> EXERCISE INSTRUCTIONS
The response must consist of the lines below from the one with "# Fitting a minibinder to a nucleoside" through the one with "Here is the", exactly as they appear and with both ends kept.

> SUPPLIED RECORDS

____________________

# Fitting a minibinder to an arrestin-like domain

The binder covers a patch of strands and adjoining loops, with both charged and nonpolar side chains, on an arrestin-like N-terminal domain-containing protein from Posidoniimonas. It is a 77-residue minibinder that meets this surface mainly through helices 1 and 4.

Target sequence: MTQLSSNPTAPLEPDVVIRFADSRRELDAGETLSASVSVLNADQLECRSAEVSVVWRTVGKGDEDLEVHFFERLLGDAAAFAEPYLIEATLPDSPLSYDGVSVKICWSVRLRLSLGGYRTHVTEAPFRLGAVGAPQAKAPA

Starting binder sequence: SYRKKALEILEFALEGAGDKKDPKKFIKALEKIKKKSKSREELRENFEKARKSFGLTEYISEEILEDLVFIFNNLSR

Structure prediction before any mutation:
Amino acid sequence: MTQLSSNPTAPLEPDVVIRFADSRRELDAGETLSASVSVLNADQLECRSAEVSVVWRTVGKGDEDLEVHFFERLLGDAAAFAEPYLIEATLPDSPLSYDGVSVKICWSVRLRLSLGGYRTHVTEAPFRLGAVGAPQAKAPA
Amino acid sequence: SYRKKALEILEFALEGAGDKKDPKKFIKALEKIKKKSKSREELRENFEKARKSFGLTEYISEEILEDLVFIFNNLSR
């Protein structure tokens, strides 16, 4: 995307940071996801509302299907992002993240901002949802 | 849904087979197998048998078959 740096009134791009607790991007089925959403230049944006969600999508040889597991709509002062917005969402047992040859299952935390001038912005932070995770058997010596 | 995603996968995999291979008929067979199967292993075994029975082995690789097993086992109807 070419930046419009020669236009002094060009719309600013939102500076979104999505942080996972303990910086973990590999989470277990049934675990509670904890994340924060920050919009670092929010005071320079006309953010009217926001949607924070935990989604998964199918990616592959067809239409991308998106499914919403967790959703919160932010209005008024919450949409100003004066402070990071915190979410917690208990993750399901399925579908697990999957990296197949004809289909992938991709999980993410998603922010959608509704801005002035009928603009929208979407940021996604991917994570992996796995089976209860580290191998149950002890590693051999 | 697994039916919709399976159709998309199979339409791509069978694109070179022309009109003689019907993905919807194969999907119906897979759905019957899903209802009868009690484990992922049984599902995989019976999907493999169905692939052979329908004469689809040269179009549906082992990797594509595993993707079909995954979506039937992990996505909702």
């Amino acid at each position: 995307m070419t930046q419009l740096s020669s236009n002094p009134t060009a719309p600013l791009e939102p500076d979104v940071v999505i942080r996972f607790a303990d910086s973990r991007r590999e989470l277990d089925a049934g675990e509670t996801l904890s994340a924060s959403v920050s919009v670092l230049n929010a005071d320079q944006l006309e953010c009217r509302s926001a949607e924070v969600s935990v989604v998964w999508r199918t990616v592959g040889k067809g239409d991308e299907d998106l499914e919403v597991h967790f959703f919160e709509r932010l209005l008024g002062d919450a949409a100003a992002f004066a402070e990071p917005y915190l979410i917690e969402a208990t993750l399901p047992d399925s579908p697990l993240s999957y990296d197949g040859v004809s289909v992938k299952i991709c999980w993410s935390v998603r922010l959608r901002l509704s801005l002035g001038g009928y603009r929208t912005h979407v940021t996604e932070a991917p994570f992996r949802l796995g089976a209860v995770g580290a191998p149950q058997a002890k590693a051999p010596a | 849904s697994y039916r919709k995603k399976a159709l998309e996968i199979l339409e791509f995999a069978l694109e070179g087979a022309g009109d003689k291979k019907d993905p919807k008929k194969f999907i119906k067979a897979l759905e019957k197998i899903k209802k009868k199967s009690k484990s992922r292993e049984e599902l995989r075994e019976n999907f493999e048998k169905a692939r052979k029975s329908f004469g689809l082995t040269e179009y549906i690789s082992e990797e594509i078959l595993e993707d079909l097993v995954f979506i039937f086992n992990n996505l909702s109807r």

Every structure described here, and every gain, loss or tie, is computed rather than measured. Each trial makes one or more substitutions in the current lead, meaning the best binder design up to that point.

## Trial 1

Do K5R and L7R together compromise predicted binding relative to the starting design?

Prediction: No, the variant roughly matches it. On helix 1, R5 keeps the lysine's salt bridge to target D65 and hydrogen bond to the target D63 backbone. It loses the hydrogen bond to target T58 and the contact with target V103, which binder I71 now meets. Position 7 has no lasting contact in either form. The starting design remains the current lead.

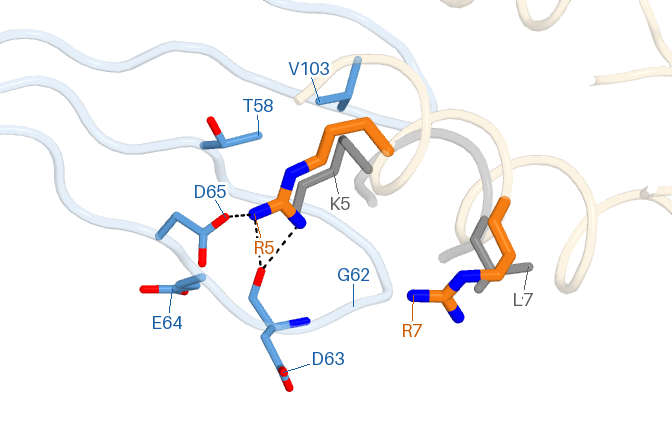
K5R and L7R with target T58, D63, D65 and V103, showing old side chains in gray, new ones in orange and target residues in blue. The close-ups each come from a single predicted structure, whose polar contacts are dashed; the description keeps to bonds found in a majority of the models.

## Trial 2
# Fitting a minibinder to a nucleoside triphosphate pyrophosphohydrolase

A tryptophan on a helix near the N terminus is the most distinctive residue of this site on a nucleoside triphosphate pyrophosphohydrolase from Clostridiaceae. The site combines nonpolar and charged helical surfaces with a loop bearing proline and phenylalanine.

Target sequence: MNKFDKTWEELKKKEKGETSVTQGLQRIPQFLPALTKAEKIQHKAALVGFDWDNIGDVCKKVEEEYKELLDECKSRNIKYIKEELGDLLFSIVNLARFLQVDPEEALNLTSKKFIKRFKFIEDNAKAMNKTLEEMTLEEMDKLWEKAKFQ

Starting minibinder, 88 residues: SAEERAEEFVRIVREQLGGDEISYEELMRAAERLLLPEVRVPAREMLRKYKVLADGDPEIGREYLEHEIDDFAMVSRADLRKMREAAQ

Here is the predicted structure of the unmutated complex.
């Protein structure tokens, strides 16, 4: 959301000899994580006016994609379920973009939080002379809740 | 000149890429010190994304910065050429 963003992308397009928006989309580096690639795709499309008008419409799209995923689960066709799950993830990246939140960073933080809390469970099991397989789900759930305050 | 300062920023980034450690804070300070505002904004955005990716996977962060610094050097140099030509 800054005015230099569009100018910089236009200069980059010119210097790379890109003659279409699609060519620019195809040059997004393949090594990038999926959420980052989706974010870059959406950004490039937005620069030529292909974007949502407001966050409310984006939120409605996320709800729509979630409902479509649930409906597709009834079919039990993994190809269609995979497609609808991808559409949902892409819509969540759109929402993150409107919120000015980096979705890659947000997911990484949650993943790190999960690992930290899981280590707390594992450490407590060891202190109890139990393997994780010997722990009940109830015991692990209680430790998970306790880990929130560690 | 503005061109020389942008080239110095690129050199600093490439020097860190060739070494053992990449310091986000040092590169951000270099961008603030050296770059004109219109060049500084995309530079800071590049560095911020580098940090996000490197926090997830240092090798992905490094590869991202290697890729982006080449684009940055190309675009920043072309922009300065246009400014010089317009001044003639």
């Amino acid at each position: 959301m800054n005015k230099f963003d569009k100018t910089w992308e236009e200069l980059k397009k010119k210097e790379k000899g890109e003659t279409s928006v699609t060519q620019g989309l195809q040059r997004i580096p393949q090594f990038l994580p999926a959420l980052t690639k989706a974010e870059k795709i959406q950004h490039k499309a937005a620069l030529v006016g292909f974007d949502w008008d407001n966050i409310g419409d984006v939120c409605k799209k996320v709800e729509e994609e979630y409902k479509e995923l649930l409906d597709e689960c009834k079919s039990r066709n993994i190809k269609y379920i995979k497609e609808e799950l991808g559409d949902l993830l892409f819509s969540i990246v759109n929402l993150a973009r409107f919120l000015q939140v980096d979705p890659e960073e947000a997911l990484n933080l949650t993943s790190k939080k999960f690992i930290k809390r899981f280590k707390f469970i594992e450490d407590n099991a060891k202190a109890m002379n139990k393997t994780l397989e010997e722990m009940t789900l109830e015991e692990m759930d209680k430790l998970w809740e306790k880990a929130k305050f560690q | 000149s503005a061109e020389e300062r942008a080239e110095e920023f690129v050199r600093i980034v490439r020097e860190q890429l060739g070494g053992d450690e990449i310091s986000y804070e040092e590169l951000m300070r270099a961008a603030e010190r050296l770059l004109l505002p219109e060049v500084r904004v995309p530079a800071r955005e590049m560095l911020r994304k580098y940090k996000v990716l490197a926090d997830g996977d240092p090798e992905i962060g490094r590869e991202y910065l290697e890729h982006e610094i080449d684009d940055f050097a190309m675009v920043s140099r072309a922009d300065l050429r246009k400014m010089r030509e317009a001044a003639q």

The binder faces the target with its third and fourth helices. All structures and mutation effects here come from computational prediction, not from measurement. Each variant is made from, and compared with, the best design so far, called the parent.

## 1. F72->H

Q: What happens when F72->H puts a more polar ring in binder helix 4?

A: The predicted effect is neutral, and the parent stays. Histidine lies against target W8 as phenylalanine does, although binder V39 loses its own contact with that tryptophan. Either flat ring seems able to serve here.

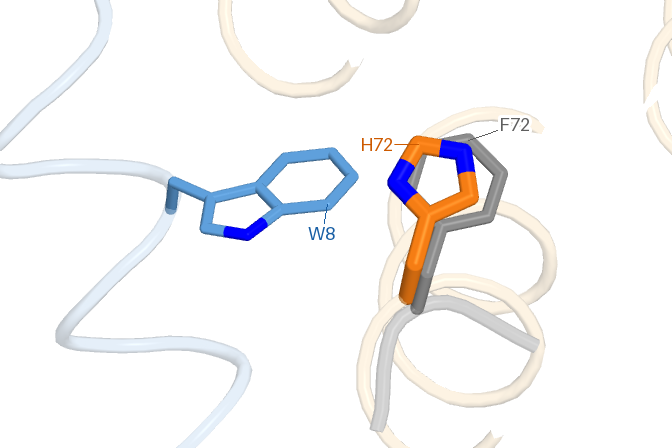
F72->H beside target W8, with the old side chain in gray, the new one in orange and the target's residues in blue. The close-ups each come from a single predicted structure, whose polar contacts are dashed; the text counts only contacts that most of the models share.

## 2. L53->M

____________________

> TASK RESPONSE
# Fitting a minibinder to a nucleoside triphosphate pyrophosphohydrolase

A tryptophan on a helix near the N terminus is the most distinctive residue of this site on a nucleoside triphosphate pyrophosphohydrolase from Clostridiaceae. The site combines nonpolar and charged helical surfaces with a loop bearing proline and phenylalanine.

Target sequence: MNKFDKTWEELKKKEKGETSVTQGLQRIPQFLPALTKAEKIQHKAALVGFDWDNIGDVCKKVEEEYKELLDECKSRNIKYIKEELGDLLFSIVNLARFLQVDPEEALNLTSKKFIKRFKFIEDNAKAMNKTLEEMTLEEMDKLWEKAKFQ

Starting minibinder, 88 residues: SAEERAEEFVRIVREQLGGDEISYEELMRAAERLLLPEVRVPAREMLRKYKVLADGDPEIGREYLEHEIDDFAMVSRADLRKMREAAQ

Here is the predicted structure of the unmutated complex.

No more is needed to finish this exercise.